Dans le débat sur la charte, j’ai entendu plusieurs niaiseries. Cependant, il y a un commentaire qui mérite que j’y dédie un peu de mon attention: celui du statut charitable des organisations religieuses. Afin d’être cohérent dans son ensemble, plusieurs individus ont proposé que la charte soit élargie pour enchâsser plus clairement la laïcité au Québec. Une des propositions est celle d’abolir le statut charitable des organisations religieuses. En gros: l’Église paierait des taxes.
J’admet que je trouve cette proposition problématique et nocive. Il y a deux raisons pour ceci.
Premièrement, je ne crois pas que l’État est nécessairement le meilleur véhicule de sociabilité et de communauté de l’être humain. En fait, plusieurs études démontrent que plus l’État est actif dans dans la vie sociale, plus il a tendance à créer un effet d’éviction sur l’engagement communautaire (cette étude est particulièrement intéressante tout comme celle-ci et celle-ci). La relation n’est cependant pas une relation de 1-pour-1 : un dollar de plus à l’État ne diminue pas la charité privée d’un dollar. À des faibles niveaux d’intervention (ou à des niveaux efficaces d’intervention), l’effet de la taille de l’État sur l’engagement communautaire, la charité et toutes les formes de capital social, est minime. Cependant, lorsqu’un certain point est passé, l’effet est exponentiel et plus destructif. Considérant que le Québec possède un des gouvernement les plus imposants au Canada, l’élimination du statut charitable des organisations religieuses détruirait une importante portion du capital social et de l’engagement social que l’on voit au Québec. Au final, cette proposition serait plus nocive pour la communauté que les bénéfices de la cohérence de la charte.
Deuxièmement, l’engagement social a tendance à forcer une réduction des dépenses gouvernementales. Dans un article du Quartely Journal of Political Science, Kenneth Scheve et David Stasavage démontrent que la solidarité sociale et l’engagement religieux sont des méthodes alternatives permettant à l’individu de s’adapter aux chocs adverses de la vie. Il en est ainsi parce que les Églises produisent un capital social important en permettant aux gens de faire parti d’un réseau d’information qui permet de rebondir rapidement. C’est pourquoi là ou les organisations religieuses sont fortes, la demande de services étatiques est plus faible.

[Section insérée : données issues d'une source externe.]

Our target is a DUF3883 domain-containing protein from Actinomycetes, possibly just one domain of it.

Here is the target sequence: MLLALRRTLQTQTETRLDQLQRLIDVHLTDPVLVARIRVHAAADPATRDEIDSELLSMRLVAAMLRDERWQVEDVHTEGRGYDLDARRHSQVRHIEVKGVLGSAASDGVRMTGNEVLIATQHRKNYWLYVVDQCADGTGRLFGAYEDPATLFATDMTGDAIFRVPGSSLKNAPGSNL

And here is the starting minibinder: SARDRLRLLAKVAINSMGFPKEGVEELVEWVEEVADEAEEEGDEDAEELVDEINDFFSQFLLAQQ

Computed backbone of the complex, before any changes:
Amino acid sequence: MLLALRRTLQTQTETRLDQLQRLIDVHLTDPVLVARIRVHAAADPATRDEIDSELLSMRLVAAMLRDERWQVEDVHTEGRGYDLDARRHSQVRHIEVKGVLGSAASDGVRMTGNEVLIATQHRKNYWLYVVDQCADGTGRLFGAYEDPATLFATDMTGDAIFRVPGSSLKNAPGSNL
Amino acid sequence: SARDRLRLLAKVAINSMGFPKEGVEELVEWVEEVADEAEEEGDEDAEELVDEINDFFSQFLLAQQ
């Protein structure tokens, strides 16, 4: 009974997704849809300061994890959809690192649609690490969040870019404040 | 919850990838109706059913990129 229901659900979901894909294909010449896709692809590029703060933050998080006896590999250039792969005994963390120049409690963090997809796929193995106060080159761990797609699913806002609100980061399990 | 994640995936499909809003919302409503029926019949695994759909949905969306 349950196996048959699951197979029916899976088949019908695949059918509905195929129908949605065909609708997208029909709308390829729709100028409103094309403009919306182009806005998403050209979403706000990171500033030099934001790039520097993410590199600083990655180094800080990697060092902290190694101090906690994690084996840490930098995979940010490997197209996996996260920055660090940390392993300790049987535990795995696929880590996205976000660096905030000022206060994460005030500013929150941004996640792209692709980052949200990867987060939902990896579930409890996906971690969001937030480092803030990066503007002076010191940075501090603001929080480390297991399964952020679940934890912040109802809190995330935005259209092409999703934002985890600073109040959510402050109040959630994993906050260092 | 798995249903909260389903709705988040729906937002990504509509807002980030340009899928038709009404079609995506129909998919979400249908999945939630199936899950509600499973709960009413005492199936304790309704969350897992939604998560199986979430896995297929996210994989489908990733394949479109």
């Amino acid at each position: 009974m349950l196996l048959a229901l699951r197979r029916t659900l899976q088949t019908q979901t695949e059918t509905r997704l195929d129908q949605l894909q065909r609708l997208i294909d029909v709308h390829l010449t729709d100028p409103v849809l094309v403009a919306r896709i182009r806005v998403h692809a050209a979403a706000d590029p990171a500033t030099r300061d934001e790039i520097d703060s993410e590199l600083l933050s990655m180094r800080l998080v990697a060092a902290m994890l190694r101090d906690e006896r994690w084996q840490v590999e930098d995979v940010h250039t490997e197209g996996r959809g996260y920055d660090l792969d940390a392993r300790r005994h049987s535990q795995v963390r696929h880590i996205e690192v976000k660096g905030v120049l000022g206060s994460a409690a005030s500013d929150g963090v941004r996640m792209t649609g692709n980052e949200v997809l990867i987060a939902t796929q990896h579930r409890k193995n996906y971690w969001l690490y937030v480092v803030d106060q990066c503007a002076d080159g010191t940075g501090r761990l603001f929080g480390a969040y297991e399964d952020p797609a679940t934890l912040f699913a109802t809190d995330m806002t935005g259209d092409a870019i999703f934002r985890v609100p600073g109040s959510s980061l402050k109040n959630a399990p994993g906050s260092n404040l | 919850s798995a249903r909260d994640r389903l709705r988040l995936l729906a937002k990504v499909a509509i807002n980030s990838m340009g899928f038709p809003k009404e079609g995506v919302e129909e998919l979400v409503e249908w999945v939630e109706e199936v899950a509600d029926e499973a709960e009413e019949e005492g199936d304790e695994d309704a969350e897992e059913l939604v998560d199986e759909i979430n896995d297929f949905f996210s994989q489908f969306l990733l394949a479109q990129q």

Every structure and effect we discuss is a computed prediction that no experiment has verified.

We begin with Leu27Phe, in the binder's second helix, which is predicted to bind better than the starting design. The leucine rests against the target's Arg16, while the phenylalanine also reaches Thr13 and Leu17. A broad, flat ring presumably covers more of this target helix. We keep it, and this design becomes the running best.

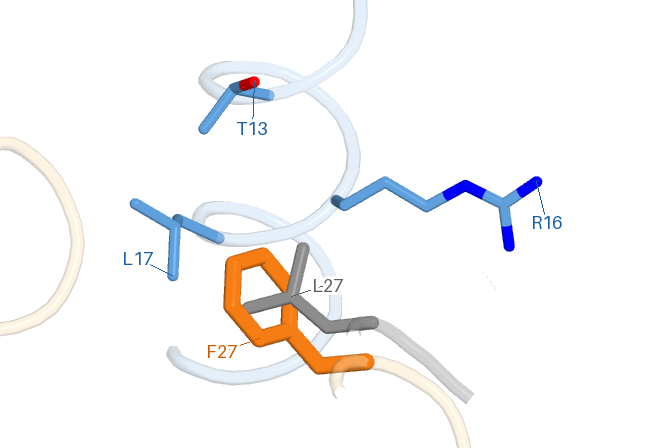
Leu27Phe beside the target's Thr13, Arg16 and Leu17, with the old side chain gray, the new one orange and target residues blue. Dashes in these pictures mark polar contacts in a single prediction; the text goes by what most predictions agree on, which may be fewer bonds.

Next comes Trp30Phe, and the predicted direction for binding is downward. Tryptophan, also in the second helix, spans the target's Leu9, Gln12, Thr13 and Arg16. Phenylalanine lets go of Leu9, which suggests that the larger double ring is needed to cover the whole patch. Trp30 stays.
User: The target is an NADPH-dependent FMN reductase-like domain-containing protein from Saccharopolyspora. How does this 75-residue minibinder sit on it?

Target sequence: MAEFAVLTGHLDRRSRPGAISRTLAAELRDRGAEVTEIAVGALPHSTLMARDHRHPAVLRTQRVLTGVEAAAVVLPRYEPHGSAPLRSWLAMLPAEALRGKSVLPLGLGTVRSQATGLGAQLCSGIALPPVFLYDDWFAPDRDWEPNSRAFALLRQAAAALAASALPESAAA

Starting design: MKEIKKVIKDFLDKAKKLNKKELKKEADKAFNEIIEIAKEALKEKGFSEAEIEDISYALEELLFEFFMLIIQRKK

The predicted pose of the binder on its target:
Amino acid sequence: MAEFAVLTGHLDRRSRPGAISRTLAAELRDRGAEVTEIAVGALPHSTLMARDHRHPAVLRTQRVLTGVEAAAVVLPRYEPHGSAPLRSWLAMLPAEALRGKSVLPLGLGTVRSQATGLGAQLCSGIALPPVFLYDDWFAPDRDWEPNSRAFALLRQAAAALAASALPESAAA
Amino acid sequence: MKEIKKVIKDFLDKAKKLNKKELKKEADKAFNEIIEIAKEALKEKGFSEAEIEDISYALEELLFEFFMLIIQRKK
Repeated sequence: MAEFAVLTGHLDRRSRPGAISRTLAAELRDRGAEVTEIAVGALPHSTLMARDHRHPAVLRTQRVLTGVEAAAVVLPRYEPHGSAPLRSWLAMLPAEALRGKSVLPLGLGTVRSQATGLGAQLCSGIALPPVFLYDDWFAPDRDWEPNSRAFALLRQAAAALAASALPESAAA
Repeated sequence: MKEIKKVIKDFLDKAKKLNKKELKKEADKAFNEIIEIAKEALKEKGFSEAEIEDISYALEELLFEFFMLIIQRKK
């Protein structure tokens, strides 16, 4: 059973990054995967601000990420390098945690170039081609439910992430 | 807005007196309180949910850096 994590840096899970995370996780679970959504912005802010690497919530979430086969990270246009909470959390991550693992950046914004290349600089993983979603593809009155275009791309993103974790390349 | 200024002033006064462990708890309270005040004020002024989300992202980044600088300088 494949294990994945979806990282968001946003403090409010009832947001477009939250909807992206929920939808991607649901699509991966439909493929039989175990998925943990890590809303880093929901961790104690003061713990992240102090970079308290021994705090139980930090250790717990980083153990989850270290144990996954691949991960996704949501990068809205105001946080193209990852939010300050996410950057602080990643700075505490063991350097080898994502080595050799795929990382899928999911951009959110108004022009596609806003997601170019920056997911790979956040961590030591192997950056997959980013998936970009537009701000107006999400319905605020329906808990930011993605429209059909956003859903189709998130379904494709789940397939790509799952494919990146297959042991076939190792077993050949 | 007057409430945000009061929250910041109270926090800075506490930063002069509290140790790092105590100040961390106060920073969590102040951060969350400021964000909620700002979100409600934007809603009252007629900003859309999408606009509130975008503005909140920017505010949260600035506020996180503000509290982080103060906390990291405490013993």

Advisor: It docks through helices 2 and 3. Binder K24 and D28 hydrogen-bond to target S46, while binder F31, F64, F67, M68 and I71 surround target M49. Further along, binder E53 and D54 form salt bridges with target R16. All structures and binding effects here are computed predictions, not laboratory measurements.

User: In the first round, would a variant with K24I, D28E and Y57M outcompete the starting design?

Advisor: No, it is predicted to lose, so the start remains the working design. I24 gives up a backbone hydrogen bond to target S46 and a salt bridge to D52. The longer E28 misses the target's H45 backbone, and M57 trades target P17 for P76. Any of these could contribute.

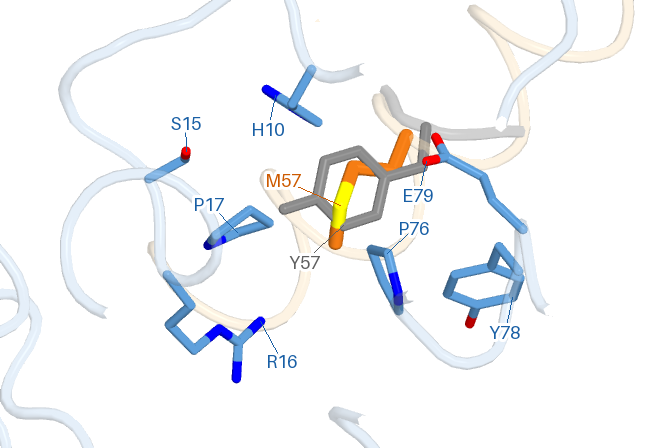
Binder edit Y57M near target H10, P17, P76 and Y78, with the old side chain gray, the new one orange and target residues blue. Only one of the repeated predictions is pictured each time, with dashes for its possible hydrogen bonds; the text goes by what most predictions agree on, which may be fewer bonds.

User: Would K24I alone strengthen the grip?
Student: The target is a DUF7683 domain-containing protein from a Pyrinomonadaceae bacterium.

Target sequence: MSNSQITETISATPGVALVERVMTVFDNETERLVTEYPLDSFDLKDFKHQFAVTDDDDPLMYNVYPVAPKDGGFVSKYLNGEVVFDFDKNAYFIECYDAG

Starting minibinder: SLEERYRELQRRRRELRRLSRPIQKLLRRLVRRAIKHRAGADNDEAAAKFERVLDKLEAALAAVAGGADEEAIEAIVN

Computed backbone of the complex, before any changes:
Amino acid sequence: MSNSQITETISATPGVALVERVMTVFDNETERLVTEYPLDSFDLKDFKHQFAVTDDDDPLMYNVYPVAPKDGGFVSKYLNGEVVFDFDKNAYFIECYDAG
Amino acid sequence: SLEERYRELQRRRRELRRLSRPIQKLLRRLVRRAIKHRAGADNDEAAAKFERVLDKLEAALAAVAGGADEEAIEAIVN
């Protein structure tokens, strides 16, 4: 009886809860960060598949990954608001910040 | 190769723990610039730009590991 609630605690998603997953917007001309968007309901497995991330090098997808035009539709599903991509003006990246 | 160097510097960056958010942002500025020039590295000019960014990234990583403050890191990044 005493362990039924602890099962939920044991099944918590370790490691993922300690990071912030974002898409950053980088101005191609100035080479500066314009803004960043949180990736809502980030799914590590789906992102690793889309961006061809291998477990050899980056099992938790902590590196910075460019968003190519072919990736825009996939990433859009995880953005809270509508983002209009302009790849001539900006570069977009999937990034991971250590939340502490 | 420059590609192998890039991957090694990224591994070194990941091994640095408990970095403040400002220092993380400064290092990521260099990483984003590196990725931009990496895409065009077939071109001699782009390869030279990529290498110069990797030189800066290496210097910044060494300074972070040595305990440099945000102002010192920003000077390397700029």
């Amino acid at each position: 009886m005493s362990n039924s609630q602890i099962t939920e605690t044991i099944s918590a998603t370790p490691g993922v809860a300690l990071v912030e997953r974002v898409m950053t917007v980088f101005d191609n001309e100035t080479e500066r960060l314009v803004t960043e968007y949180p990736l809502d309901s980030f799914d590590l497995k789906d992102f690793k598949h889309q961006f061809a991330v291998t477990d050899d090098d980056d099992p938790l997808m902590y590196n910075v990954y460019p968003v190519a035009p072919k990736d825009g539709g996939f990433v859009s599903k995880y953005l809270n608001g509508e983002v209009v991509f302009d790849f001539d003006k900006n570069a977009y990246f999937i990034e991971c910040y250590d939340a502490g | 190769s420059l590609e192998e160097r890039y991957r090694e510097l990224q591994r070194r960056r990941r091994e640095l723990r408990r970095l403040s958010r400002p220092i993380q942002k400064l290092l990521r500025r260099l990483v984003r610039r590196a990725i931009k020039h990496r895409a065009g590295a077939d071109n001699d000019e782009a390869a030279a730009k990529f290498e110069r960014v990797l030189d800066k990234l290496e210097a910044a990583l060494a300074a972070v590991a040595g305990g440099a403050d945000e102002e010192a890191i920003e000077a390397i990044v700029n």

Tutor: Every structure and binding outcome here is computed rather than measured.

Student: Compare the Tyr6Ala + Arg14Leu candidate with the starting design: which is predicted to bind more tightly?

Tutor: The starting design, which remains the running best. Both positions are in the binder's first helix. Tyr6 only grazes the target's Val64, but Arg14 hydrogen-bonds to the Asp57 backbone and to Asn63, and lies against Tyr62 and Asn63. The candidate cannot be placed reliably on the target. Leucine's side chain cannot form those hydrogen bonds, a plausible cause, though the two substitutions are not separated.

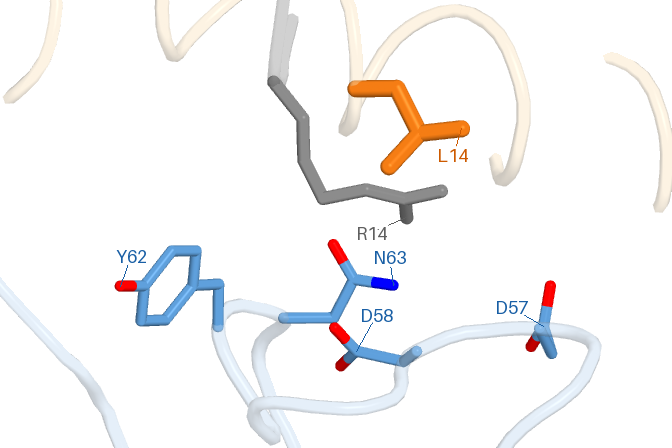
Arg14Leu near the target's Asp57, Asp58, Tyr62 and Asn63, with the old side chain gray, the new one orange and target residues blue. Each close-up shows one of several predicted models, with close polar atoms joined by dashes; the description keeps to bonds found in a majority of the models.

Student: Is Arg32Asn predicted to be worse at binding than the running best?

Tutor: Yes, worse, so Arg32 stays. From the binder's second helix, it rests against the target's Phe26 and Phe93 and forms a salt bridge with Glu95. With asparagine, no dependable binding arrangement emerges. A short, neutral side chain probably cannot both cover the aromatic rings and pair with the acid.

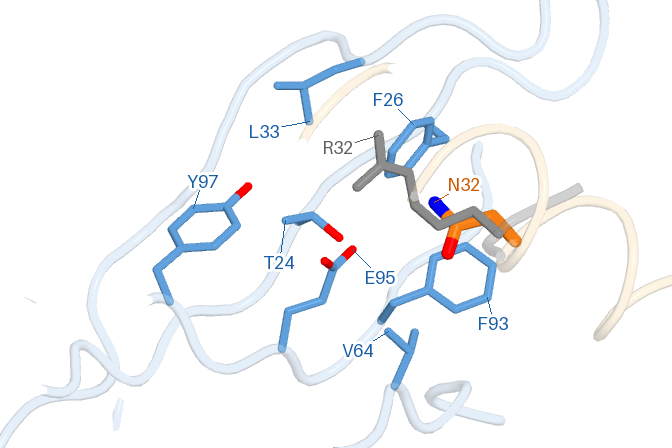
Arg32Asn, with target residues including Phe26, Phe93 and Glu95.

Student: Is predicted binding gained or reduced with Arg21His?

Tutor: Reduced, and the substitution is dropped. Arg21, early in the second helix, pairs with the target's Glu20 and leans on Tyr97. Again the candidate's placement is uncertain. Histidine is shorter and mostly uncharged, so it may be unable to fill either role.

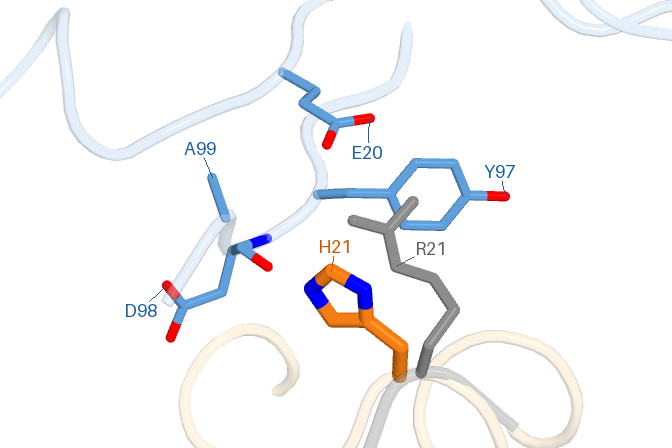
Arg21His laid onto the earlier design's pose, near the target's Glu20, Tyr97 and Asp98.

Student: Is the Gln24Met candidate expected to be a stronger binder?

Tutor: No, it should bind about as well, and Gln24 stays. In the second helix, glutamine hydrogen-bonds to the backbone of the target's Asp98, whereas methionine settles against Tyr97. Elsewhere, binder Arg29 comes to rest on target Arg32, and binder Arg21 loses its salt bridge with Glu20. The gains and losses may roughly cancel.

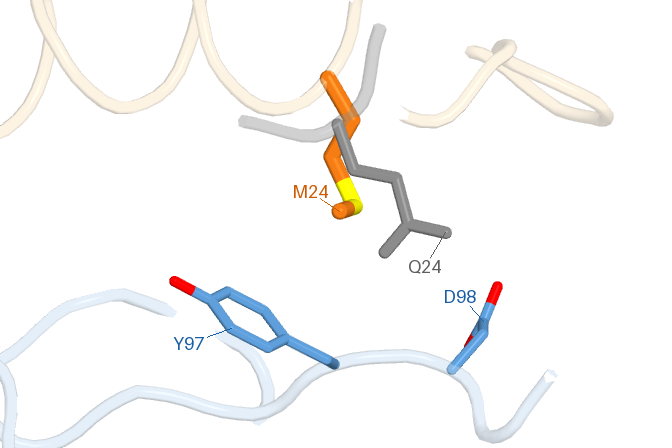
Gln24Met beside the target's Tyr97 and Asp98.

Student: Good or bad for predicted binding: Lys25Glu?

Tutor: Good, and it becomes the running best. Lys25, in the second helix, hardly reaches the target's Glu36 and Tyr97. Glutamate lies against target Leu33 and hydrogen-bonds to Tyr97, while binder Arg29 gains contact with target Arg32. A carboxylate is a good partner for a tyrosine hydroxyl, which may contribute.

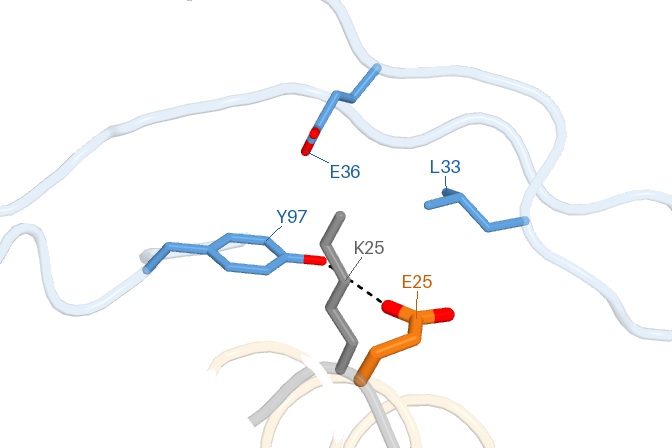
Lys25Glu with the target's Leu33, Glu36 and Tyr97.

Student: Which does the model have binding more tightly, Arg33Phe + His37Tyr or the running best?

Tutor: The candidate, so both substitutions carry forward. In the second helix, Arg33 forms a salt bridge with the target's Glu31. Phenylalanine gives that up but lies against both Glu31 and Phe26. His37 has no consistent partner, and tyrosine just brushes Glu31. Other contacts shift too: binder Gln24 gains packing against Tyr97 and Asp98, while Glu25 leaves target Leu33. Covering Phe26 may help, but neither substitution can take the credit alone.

En rendant la vie plus difficile aux institutions qui produisent du capital social, on risque de créer une augmentation de la demande de services publics. Toujours considérant le niveau élevé de taxation et de dépenses du Québec, il est difficile de souhaiter une telle chose.
Normalement, je serai favorable à une telle mesure (considérant mon intérêt dans l’économique des religions). Cependant, ce préjugé favorable dépend largement de la taille et de l’importance du secteur public dans la vie sociale.